▶ **Activity**
The answer is to be an exact copy of the lines below running from the line with "Binder L13 rests" down to the line with "With D to N", both ends included, and nothing more.

▶ **Listed records**
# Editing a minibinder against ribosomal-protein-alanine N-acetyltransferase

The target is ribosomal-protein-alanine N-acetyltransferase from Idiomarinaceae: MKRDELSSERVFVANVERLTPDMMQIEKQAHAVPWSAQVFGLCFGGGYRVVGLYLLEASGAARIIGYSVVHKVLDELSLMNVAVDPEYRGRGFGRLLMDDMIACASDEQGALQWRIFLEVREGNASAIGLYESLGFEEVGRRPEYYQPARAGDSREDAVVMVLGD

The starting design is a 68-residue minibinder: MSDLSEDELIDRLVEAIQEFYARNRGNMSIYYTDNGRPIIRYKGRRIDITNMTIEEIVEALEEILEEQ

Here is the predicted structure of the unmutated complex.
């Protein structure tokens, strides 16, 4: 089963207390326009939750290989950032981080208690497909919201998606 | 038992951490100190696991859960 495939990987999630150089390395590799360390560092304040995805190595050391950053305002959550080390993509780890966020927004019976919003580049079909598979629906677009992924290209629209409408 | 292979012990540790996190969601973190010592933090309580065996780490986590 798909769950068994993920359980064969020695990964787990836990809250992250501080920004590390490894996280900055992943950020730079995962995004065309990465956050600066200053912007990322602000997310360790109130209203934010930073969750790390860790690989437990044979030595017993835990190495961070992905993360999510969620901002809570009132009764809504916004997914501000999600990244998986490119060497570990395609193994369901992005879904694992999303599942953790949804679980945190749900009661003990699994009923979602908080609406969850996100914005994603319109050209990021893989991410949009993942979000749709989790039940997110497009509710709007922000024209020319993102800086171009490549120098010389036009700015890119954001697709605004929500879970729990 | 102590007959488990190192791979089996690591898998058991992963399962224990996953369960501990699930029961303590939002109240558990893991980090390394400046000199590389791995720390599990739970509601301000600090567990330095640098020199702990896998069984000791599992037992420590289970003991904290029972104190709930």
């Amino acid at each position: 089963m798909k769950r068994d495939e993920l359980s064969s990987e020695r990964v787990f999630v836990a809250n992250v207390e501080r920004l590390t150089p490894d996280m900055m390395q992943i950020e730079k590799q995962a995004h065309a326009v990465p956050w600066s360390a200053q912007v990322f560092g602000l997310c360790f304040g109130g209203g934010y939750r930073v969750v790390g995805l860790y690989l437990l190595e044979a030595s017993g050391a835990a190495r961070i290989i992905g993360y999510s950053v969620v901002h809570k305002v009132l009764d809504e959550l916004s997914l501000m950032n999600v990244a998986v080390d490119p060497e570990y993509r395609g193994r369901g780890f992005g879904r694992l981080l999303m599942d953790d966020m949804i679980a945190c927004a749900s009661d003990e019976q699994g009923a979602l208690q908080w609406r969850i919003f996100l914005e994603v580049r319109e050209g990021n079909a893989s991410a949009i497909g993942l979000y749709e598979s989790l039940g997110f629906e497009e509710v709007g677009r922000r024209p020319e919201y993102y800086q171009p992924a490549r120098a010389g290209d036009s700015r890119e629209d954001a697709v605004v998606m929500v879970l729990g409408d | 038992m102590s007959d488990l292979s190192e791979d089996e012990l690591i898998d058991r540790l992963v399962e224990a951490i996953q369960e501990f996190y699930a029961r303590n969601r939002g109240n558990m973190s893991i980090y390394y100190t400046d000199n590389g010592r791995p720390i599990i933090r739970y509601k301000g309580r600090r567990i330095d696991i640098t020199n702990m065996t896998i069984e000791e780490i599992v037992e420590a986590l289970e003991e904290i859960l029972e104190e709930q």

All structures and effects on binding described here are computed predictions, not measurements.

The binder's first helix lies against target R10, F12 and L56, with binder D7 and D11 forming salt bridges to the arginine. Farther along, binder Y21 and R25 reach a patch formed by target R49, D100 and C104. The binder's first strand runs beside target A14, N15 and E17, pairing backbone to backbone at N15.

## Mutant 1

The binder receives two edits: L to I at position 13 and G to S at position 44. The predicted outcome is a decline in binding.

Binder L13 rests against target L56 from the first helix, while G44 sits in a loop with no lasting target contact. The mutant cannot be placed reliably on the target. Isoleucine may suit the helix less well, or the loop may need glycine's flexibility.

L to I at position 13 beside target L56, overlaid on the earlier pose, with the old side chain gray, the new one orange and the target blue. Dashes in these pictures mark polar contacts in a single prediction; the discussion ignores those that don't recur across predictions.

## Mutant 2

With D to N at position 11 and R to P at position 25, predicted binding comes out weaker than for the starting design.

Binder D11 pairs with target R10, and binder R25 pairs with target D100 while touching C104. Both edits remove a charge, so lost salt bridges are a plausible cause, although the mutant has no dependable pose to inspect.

▶ **Response below**
Binder L13 rests against target L56 from the first helix, while G44 sits in a loop with no lasting target contact. The mutant cannot be placed reliably on the target. Isoleucine may suit the helix less well, or the loop may need glycine's flexibility.

L to I at position 13 beside target L56, overlaid on the earlier pose, with the old side chain gray, the new one orange and the target blue. Dashes in these pictures mark polar contacts in a single prediction; the discussion ignores those that don't recur across predictions.

## Mutant 2

With D to N at position 11 and R to P at position 25, predicted binding comes out weaker than for the starting design.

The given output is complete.